▸ Given data
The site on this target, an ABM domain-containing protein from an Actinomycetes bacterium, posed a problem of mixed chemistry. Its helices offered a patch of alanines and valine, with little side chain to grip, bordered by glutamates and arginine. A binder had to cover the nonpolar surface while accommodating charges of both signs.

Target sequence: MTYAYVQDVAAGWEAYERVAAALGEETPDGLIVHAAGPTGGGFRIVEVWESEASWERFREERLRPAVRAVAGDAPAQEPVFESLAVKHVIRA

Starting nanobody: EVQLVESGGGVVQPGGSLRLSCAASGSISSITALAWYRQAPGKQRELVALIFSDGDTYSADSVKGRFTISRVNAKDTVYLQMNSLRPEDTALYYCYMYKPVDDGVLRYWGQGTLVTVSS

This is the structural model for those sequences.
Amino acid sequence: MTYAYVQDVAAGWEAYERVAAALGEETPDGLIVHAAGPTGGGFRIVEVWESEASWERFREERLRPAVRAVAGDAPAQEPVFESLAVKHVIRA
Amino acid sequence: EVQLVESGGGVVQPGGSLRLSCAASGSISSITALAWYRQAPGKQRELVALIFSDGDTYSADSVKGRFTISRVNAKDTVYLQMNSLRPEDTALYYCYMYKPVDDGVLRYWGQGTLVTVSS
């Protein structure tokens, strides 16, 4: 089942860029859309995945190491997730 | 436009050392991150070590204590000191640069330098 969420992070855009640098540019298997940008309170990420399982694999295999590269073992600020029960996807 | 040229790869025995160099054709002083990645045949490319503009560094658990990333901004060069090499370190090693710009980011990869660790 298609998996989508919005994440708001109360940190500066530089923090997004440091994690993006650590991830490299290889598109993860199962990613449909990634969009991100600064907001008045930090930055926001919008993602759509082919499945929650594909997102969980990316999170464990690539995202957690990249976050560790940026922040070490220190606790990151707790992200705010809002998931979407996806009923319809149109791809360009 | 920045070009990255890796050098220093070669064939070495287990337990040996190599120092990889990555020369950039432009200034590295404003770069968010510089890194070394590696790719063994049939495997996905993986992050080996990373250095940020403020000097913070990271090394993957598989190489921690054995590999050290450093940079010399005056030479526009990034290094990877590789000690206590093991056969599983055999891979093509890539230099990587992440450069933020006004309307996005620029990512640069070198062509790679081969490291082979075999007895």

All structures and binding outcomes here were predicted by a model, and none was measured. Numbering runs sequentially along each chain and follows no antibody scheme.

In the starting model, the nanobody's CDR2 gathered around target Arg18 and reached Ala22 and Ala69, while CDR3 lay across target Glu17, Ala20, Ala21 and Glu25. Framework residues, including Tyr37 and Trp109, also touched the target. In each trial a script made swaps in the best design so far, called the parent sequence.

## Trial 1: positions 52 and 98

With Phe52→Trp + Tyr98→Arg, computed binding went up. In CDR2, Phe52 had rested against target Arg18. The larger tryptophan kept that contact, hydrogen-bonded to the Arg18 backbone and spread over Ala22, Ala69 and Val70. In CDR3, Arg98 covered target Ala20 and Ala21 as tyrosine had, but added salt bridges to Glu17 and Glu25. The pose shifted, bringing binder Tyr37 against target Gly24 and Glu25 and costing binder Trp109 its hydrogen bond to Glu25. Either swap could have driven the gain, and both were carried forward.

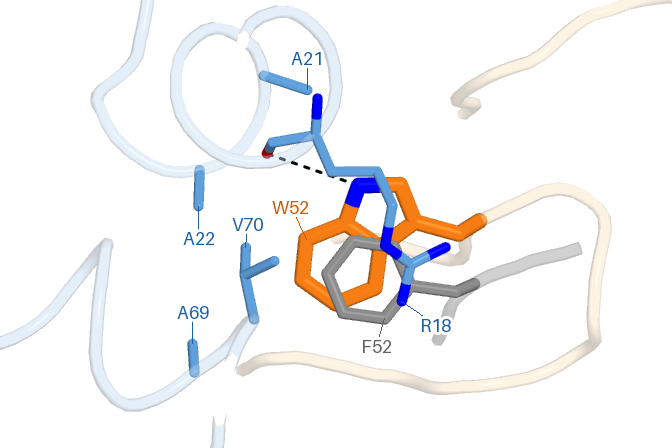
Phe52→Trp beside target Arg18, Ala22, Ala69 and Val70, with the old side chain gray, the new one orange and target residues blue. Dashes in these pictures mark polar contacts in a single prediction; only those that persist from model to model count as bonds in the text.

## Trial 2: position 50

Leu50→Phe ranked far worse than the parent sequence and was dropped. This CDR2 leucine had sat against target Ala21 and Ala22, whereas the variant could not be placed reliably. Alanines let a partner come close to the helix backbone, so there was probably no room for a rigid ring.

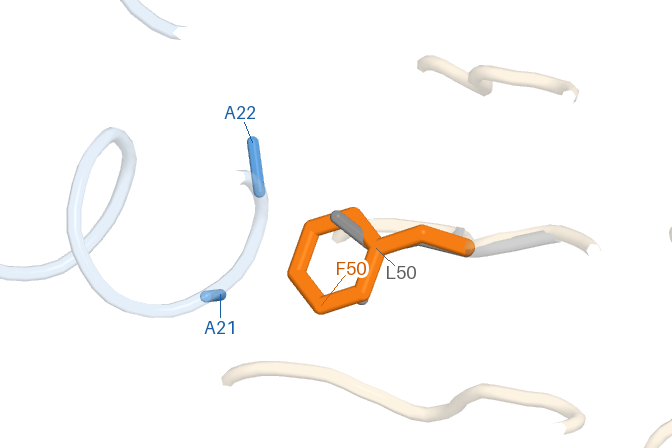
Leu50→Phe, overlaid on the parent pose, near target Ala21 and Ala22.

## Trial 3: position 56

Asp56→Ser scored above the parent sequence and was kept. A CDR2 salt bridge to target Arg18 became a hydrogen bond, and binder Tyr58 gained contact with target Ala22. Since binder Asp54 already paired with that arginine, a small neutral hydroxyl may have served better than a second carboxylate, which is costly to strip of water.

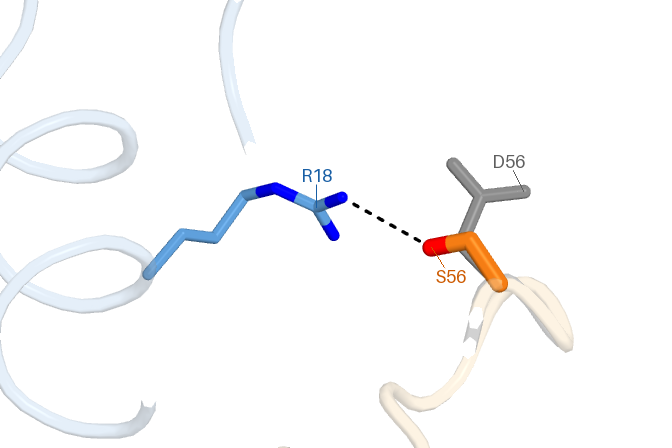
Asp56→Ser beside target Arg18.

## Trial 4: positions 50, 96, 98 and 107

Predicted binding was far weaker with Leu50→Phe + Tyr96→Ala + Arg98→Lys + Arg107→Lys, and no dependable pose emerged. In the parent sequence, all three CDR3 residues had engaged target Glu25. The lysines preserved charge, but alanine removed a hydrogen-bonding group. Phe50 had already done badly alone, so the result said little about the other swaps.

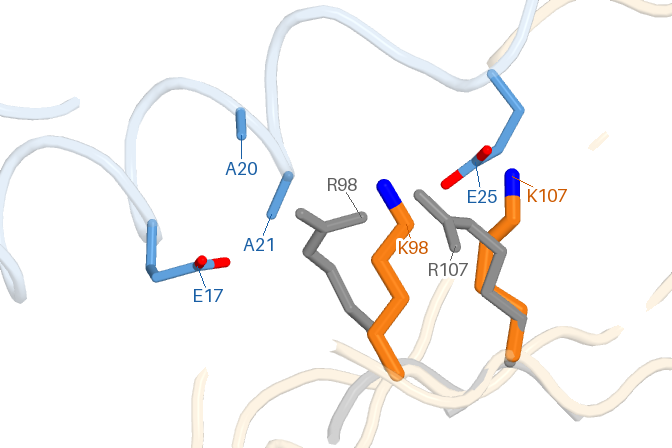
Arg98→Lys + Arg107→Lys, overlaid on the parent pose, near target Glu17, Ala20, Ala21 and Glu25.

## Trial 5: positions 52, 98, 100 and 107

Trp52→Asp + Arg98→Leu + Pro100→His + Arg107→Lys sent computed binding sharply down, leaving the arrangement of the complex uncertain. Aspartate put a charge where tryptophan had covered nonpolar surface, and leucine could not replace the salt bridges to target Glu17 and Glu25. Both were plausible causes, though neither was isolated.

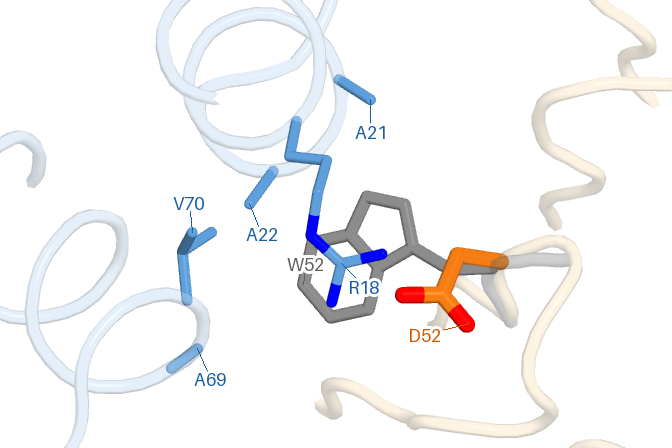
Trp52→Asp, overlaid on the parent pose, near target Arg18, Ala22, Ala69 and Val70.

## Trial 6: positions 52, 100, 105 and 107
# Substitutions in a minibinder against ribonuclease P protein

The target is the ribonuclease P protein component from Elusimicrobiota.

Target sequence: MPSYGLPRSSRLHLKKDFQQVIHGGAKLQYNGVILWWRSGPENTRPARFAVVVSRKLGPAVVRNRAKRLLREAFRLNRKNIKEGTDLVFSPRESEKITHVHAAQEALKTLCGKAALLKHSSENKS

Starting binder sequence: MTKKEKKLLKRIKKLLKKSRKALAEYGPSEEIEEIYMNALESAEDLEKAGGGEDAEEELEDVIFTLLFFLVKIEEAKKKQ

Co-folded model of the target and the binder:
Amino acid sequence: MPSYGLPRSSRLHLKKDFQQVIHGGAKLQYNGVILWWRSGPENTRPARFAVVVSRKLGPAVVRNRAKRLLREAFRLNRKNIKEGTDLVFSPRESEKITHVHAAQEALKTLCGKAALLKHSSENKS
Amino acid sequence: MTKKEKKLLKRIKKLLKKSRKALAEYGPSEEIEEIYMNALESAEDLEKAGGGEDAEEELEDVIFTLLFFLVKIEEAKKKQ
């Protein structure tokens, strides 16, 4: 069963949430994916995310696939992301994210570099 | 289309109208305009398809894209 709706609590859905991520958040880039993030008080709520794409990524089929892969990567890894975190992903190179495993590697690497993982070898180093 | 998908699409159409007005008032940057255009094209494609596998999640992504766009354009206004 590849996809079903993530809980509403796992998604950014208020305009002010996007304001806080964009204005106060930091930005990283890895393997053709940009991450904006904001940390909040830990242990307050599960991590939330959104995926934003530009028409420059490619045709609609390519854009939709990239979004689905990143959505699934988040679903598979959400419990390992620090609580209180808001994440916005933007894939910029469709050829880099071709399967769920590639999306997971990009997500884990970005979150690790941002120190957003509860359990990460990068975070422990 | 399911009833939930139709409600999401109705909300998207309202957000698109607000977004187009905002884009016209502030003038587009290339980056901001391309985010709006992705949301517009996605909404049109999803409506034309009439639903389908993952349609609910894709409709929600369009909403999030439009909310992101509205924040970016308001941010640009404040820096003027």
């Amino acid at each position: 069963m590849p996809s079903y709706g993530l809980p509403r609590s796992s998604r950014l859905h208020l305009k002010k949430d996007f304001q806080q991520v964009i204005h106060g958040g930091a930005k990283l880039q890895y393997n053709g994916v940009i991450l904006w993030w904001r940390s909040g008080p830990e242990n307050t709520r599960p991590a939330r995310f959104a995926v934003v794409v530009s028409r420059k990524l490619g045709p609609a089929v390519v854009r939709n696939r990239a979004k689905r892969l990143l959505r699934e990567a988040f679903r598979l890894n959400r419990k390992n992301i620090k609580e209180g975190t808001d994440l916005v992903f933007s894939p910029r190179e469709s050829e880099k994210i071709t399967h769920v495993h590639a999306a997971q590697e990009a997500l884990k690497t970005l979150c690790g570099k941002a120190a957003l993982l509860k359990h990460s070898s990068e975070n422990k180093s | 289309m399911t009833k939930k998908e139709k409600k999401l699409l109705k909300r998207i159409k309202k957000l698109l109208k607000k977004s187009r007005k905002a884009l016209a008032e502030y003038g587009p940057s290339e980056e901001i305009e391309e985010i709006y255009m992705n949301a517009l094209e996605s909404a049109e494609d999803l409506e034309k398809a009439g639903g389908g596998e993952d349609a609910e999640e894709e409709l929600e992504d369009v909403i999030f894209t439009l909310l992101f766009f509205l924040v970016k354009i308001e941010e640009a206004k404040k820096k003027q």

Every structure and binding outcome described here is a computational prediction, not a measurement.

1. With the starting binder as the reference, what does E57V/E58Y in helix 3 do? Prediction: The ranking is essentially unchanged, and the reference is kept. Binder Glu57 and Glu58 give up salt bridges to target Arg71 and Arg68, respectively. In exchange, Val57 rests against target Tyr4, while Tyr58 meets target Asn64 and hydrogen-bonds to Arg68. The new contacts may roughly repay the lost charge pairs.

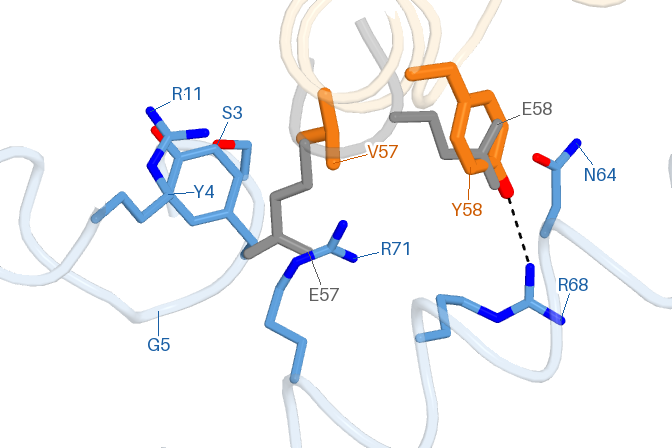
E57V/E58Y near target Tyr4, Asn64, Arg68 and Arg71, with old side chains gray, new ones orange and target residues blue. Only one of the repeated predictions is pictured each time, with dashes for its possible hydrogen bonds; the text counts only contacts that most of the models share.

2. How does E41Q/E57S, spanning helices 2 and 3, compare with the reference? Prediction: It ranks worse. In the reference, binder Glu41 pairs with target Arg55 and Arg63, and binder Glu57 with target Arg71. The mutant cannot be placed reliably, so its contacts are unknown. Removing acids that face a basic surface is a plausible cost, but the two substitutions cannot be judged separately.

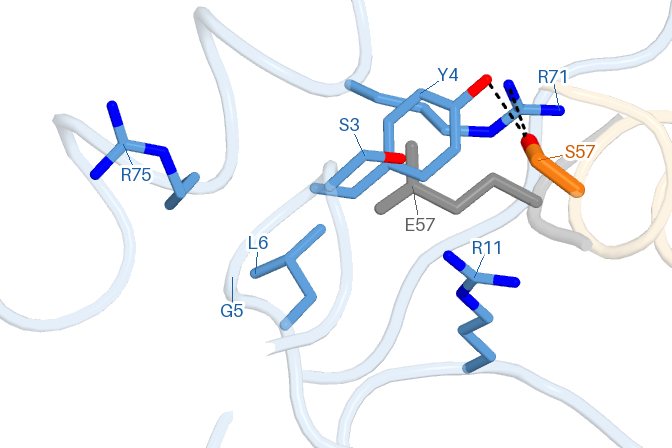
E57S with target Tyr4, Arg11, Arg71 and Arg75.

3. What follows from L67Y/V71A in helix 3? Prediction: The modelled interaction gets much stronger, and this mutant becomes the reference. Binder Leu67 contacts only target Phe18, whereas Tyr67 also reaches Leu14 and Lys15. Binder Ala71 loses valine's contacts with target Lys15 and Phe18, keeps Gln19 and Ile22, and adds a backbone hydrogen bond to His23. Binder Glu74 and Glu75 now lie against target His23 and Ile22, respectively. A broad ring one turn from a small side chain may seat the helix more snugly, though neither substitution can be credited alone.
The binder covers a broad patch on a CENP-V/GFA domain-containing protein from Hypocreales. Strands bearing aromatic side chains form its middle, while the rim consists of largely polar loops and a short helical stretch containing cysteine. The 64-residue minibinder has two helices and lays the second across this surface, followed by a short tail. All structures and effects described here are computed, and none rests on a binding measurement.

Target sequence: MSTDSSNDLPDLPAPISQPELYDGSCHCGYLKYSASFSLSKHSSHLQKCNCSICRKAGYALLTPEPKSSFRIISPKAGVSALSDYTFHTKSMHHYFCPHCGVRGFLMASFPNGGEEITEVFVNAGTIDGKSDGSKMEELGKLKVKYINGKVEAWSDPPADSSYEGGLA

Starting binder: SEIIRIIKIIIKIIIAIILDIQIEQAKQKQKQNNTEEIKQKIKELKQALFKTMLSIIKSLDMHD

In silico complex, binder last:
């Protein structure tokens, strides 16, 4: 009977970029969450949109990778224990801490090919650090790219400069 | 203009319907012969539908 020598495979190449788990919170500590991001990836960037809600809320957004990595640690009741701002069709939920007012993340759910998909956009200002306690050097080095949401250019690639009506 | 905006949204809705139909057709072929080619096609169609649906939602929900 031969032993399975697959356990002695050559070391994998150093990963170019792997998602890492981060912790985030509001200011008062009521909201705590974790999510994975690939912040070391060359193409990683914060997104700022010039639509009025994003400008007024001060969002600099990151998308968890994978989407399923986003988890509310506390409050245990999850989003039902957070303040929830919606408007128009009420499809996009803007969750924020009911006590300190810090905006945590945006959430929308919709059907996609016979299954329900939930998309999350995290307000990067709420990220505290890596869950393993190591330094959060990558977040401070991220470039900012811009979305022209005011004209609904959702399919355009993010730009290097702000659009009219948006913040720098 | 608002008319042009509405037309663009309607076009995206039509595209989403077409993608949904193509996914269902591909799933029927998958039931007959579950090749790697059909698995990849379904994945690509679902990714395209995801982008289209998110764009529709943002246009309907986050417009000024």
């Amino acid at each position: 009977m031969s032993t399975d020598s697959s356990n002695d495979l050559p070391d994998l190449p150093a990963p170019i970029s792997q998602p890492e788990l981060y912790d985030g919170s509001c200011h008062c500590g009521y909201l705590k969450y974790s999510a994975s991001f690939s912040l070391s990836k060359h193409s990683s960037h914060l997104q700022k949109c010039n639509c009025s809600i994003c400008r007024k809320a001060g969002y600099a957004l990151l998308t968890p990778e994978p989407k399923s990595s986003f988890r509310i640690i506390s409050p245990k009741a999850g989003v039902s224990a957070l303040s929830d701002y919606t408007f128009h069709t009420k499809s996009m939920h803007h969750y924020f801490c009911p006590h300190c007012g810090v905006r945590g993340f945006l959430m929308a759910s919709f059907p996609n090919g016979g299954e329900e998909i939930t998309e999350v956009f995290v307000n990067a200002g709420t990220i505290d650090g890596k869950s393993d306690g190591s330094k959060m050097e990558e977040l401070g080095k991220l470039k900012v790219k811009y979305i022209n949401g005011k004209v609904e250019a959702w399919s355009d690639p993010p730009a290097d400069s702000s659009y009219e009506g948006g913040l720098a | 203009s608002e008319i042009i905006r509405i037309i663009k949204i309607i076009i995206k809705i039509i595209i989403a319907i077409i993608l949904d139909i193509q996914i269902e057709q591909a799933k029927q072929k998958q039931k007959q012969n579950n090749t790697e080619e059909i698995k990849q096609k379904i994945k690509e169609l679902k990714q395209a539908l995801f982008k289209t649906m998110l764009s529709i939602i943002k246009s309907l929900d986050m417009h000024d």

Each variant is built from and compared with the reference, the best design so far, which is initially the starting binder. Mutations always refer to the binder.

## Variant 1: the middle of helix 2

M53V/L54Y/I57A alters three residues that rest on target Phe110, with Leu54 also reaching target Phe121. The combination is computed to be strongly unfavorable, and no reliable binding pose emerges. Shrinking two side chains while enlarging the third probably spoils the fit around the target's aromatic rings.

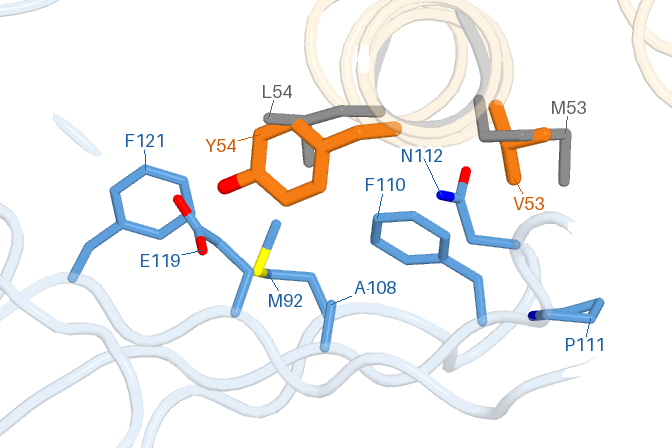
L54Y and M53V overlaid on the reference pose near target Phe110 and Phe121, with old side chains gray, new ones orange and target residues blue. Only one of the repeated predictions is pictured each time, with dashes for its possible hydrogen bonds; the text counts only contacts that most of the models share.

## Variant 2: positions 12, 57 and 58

▸ Exercise
If a line above includes the string "probably", pick it out.

▸ Expected output
Leu50→Phe ranked far worse than the parent sequence and was dropped. This CDR2 leucine had sat against target Ala21 and Ala22, whereas the variant could not be placed reliably. Alanines let a partner come close to the helix backbone, so there was probably no room for a rigid ring.
M53V/L54Y/I57A alters three residues that rest on target Phe110, with Leu54 also reaching target Phe121. The combination is computed to be strongly unfavorable, and no reliable binding pose emerges. Shrinking two side chains while enlarging the third probably spoils the fit around the target's aromatic rings.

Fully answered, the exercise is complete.